В общем, гражданская акция обещала быть насыщенной содержанием и принести удовлетворение всем участникам. Уже принято было решение придать дворцу песочно-персиковый цвет, и фирма «Русские краски» получила заказ, который держался в секрете. Но тут на сцену вышли не прописанные в сценарии силы, «храбрые мозгляки», как именовал их Иван Трофимович, которые, в свою очередь, тоже делились на группы, и каждая из них была особым образом неприятна автору постановки.
В ходе выработки плана завтрашних действий для меня постепенно стала проясняться остроумная связь между футурологией и плебисцитом, которая до того мучила своей неопределенностью.
Будущее всегда виртуально. Тонизирующим эффектом правильно приготовленного будущего научились пользоваться еще коммунисты. Но нынешняя эпоха внесла существенные дополнения в этот рецепт.
Информационные каналы, которые открылись во времена Великой Перетерки и несколько лет специализировались на развенчании и угрюмой правде, изменились, как меняются с годами люди. Раньше революционером не был только подлец, теперь только дурак продолжал размахивать флагом. Разобрав прошлое, как нищие разбирают помойку, и не найдя в нем ни одной пригодной для человека и достойной его вещи, люди и сами почувствовали себя осрамленными: как же они прожили на этой помойке, почитай, всю жизнь? Психика нуждалась в отдыхе и положительных эмоциях. Отныне беспристрастные аналитики, перехватив у ниспровергателей ухмылку глумливости, выстраивали цифры и факты по подсказке своего патриотического сердца. Им верили. Сознаться в том, что страна вновь оказалась на обочине, не позволяли себе даже самые мужественные. Анаболик свободы, принятый в неумеренных дозах, развинтил организм, о ней вспоминали с тоской. Между тем перемены были налицо, заря будущего била из-под ног.

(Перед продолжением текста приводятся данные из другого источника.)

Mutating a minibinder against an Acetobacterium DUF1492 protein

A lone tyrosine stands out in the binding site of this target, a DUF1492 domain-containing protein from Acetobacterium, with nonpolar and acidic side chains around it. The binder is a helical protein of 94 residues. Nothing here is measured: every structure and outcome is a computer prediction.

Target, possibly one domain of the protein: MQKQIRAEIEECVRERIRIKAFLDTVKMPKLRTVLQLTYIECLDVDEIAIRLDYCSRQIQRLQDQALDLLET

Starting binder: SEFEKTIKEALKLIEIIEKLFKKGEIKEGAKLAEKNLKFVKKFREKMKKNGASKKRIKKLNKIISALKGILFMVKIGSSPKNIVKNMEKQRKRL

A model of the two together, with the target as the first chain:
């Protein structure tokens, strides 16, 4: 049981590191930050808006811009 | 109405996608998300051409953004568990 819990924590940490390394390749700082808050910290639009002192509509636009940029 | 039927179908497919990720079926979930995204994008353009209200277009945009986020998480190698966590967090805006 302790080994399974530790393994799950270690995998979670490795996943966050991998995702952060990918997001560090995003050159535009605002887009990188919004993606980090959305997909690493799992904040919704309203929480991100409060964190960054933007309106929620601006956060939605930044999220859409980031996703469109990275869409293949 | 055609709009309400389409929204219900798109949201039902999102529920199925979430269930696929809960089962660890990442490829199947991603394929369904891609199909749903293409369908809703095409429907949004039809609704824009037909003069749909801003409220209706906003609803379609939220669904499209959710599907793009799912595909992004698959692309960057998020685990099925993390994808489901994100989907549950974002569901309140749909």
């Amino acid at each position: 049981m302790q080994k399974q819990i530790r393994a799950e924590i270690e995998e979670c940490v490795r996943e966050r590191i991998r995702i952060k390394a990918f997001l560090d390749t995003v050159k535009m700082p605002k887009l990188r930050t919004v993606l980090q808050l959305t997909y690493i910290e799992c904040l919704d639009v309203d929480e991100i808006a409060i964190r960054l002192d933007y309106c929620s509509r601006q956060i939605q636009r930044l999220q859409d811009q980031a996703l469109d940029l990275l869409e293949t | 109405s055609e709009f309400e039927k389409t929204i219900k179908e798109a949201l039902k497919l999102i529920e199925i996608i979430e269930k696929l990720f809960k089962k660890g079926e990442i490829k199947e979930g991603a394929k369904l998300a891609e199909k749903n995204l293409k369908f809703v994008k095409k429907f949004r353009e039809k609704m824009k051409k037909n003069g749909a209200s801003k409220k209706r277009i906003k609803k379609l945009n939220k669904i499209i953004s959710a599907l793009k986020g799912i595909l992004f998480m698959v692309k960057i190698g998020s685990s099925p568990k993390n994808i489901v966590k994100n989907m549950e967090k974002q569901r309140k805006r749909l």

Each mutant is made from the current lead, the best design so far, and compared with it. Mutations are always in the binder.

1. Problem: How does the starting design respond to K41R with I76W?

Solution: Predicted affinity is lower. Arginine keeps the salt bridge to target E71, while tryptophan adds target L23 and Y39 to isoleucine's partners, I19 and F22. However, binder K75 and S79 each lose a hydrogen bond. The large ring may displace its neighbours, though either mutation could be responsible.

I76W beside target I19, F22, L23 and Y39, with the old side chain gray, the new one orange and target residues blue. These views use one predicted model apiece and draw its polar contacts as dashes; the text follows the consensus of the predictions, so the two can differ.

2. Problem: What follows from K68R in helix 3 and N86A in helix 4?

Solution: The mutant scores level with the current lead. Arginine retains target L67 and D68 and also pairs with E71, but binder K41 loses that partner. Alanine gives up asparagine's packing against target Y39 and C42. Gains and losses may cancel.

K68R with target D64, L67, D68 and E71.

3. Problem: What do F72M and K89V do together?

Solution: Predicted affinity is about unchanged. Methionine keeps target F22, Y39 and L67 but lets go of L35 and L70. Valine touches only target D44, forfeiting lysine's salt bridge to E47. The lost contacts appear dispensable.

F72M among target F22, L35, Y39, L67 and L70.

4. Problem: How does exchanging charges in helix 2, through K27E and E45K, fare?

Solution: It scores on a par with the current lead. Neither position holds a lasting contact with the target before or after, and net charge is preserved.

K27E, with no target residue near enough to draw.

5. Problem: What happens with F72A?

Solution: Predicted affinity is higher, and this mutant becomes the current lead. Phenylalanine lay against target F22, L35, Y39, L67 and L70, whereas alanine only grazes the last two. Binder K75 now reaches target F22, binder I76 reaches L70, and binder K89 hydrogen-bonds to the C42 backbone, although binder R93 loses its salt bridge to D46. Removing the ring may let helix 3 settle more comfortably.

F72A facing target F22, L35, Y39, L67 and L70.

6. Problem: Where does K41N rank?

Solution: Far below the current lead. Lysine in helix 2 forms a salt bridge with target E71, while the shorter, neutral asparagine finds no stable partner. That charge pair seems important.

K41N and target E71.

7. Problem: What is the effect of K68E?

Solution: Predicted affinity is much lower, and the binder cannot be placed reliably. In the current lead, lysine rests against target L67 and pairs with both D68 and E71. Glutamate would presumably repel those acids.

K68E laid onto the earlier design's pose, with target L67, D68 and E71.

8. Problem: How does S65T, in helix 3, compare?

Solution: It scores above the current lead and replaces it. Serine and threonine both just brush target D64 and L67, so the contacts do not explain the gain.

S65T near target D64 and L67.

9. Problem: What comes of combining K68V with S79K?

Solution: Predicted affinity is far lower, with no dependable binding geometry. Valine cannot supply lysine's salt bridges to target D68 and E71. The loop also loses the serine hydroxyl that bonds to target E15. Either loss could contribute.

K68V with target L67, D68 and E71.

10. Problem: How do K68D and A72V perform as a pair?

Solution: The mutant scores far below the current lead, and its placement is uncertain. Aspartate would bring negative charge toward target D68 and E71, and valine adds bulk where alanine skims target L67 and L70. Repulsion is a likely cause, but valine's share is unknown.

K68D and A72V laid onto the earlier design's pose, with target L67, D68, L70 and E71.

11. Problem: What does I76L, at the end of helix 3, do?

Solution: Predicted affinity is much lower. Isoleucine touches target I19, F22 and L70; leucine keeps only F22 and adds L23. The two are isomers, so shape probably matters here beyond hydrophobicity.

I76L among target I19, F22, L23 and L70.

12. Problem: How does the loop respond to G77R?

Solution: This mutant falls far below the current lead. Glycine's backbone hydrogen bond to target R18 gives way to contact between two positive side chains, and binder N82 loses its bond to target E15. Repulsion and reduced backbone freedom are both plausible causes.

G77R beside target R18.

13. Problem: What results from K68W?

Физические силы человека, допустим, почти беспредельны, но психологический порог терпения есть даже у каторжника со стажем. И он ждет весеннего просвета в небе, дарового березового сока, передышки в лазарете или выигранного в карты пайка. Короче, всем хотелось верить.
Однако народ уже привык к непреодолимым трудностям, и это тоже приходилось учитывать. К тому же, ужасы, катастрофы и тотальная коррупция повышали значимость личного комфорта. Поэтому не только желтая, но даже и чиновная и патриотическая пресса продолжала «кошмарить» население. К позднему завтраку спешно готовились новости об угнанных пиратами судах, сгоревших заживо инвалидах, взорванных домах и взятых под стражу министрах. Из подземелья на глазах у телезрителей выводили освобожденных рабов и тут же сообщали о тысячах ненайденных заложников. Утром из аптек исчезали инсулин и корвалол, но уже к обеду те появлялись вновь по указу президента или губернатора.
Это рождало уверенность в том, что жуликоватая и опасная по сути своей жизнь, тем не менее, просматривается сверху до самых мелочей, до ресничного шевеления какого-нибудь затрапезного киллера, и, если выстрел предотвратить нельзя, справедливость все же не остается внакладе. Оборотни в шинелях и растерянные чиновники покорно показывали телезрителям пальцы, которые светились порошком от помеченных купюр. Преступников обычно на следующий день после отбытия роли отпускали, но об этом СМИ уже не сообщали: чувство народного возмездия временно было удовлетворено, а саму историю забывали наутро, как вчерашний детектив.
Контраст между страхом исчезновения и почти уже добытым благополучием пробуждал чувства сентиментальной преданности жизни как таковой. Утром в новостной программе показывали старушку, похоронившую мужа и семерых детей. Сотрудники МЧС вносили ее в первую в ее жизни квартиру, она плакала и сбивчиво цитировала слова старого гимна. На новоселье один из президентов подарил ей кровать, поскольку последние пятьдесят лет блокадница спала на сундуке.